> _Data excerpts_:

--- START ---

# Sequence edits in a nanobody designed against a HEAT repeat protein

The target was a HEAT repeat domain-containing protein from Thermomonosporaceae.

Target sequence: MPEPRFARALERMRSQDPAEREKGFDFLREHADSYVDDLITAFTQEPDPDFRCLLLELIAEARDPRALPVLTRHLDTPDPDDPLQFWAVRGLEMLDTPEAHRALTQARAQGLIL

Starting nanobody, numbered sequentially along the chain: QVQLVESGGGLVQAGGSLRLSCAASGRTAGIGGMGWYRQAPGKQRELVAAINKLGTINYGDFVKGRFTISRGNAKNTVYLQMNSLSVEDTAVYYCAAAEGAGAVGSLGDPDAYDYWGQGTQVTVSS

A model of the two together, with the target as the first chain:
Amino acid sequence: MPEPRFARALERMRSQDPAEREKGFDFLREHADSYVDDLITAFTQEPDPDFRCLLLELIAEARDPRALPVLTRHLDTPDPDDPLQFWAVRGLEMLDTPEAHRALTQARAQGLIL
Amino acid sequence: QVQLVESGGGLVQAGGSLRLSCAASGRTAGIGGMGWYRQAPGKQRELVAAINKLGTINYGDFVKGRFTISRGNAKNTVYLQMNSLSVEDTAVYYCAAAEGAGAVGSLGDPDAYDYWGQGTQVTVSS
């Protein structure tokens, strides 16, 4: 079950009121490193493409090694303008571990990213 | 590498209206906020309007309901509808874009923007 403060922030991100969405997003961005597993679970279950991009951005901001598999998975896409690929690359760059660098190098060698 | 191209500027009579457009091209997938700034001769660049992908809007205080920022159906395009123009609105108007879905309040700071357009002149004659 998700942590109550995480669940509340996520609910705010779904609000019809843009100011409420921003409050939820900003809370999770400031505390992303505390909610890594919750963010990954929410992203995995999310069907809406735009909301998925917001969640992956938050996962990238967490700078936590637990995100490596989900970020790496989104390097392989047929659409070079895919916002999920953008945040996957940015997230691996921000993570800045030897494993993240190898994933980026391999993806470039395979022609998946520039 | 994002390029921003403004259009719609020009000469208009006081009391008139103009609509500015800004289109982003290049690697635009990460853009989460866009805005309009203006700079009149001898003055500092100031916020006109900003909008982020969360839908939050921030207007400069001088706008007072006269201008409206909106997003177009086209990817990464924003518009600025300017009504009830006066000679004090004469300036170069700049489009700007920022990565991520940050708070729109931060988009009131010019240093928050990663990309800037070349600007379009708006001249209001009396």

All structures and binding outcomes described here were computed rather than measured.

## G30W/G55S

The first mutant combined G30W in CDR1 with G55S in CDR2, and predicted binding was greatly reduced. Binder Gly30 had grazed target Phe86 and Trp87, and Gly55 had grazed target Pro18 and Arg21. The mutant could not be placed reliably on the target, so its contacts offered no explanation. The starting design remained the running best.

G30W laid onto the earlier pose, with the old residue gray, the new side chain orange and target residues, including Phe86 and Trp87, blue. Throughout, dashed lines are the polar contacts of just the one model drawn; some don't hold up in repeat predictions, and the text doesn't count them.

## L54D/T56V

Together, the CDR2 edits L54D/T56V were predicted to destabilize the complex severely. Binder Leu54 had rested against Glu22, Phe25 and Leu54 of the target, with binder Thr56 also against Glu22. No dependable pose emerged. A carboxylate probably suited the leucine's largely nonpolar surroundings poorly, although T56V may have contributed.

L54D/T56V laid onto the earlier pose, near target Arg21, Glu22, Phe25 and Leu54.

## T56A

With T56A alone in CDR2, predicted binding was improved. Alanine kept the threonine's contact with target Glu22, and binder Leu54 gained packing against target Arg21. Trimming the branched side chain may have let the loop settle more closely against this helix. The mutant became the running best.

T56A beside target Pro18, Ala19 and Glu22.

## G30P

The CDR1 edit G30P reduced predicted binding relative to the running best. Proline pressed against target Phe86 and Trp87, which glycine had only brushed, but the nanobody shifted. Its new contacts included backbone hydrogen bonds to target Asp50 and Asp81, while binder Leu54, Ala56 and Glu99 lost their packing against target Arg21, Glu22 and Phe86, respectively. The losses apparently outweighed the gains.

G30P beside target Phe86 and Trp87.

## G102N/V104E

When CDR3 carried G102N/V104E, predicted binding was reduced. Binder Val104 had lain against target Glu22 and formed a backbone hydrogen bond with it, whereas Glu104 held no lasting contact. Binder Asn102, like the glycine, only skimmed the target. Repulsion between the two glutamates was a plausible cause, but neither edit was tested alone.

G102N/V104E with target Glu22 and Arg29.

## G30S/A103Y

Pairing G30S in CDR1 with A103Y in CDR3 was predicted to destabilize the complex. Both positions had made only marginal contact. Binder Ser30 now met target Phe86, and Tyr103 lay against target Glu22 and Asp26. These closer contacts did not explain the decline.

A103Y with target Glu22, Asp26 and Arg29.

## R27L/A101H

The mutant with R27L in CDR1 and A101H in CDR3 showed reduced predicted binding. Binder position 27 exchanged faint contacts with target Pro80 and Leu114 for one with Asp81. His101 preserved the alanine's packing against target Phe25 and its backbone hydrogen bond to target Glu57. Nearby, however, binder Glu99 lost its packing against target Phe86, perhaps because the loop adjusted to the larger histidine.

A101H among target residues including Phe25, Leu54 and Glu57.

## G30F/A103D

--- END ---

> _Problem to solve_:
Scan the records above for the word "MPEPRFARALERMRSQDPAEREKGFDFLREHADSYVDDLITAFTQEPDPDFRCLLLELIAEARDPRALPVLTRHLDTPDPDDPLQFWAVRGLEMLDTPEAHRALTQARAQGLIL". Copy each line that has it.

> _Your response_:
Target sequence: MPEPRFARALERMRSQDPAEREKGFDFLREHADSYVDDLITAFTQEPDPDFRCLLLELIAEARDPRALPVLTRHLDTPDPDDPLQFWAVRGLEMLDTPEAHRALTQARAQGLIL
Amino acid sequence: MPEPRFARALERMRSQDPAEREKGFDFLREHADSYVDDLITAFTQEPDPDFRCLLLELIAEARDPRALPVLTRHLDTPDPDDPLQFWAVRGLEMLDTPEAHRALTQARAQGLIL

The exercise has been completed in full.